The spinal cord is shorter than the spinal canal in which it is suspended. Except in the neck, spinal cord segments are rostral to the corresponding vertebrae. The end of the adult spinal cord (the conus medullaris) is level with the 2nd lumbar vertebra.

Lumbar puncture: Cerebrospinal fluid can be sampled by a needle put into the subarachnoid space below the level of the conus medullaris.

The cross sectional area of the central gray matter indicates the number of neurons: largest for segments supplying limbs.
       (Different levels)

The cross sectional area of the white matter decreases caudally because there are fewer descending and ascending fibers.

Motor neurons are in the ventral horn; sensory axons enter the dorsal horn and the dorsal funiculi. Preganglionic autonomic neurons are laterally placed, in segments T1-L2 and S2-S4.

Section of a thoracic segment of the spinal cord showing major groups of neurons in the grey matter, and positions of tracts in white matter.

Ascending tracts include the uncrossed gracile and cuneate fasciculi (from sensory ganglia) and the crossed spinothalamic tract (from the dorsal horn). These are concerned with different types of sensation.

Descending motor tracts include the uncrossed vestibulospinal and the crossed lateral corticospinal tract. Hypothalamospinal and some reticulospinal fibers influence autonomic functions.

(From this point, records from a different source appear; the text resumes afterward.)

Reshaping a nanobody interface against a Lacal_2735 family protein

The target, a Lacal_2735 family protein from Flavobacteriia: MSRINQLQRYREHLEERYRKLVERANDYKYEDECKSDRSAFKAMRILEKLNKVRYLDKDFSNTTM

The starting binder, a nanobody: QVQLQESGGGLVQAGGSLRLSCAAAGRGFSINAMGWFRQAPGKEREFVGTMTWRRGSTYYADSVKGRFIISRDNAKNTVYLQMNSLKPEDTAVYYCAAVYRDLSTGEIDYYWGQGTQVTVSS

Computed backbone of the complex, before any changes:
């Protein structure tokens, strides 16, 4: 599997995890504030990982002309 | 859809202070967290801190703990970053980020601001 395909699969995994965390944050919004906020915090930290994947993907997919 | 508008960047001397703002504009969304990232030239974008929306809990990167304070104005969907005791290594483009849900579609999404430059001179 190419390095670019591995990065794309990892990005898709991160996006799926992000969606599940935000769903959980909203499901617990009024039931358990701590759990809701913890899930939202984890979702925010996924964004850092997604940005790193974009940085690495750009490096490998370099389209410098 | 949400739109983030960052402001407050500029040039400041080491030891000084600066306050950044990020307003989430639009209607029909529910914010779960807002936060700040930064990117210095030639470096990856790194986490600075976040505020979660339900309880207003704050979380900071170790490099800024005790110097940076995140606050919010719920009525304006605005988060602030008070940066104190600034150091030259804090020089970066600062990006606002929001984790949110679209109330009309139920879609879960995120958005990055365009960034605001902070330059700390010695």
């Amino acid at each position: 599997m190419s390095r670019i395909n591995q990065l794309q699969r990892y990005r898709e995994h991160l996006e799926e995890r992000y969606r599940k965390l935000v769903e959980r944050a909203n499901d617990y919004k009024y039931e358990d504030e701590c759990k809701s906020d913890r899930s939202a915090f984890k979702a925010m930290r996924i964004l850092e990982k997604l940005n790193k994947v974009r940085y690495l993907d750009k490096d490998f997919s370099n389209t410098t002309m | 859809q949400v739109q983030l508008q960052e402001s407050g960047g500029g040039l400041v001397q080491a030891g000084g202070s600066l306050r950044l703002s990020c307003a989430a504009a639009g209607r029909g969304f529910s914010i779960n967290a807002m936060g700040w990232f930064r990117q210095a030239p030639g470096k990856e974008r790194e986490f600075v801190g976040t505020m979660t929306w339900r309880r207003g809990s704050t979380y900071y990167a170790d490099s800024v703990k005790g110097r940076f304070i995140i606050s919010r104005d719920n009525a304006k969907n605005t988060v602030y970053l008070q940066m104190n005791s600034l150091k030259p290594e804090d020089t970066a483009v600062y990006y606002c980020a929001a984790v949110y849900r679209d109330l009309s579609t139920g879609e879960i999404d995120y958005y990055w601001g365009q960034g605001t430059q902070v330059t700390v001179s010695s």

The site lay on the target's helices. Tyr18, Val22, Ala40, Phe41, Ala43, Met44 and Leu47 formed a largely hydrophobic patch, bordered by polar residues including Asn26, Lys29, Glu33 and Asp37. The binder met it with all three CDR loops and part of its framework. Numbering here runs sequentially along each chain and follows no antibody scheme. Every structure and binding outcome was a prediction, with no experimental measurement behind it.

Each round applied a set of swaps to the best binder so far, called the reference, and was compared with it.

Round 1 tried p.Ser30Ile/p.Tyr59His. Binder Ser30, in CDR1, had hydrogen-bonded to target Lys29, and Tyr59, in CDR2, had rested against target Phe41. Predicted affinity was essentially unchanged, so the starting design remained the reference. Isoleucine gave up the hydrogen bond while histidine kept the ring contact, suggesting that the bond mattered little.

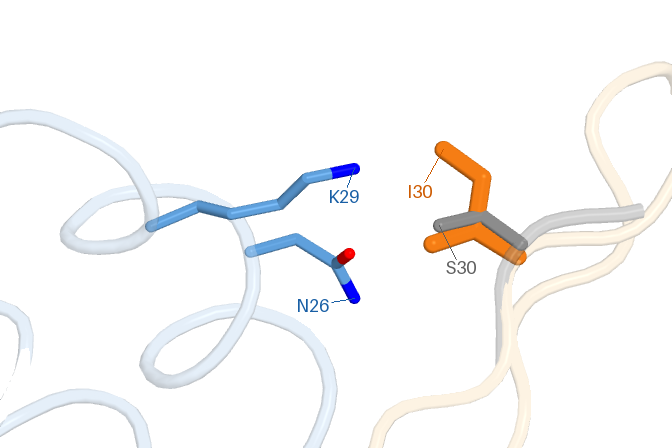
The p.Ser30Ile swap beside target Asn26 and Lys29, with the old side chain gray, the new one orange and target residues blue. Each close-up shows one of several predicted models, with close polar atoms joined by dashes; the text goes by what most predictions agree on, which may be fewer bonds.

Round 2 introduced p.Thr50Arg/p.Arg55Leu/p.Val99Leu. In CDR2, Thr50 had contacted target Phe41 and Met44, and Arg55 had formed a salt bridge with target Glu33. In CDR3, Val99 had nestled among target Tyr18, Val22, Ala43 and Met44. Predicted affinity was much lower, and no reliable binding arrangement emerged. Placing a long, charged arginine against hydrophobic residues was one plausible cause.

Lesions in different parts of the spinal cord produce sensory and motor abnormalities appropriate to the functions of the tracts that have been transected. The segmental level of a lesion is indicated by the affected dermatomes and movements.
Lesion causing the Brown-Sequard syndrome  Can you determine what the motor and sensory deficits are, for parts of the body below the segmental level of the lesion?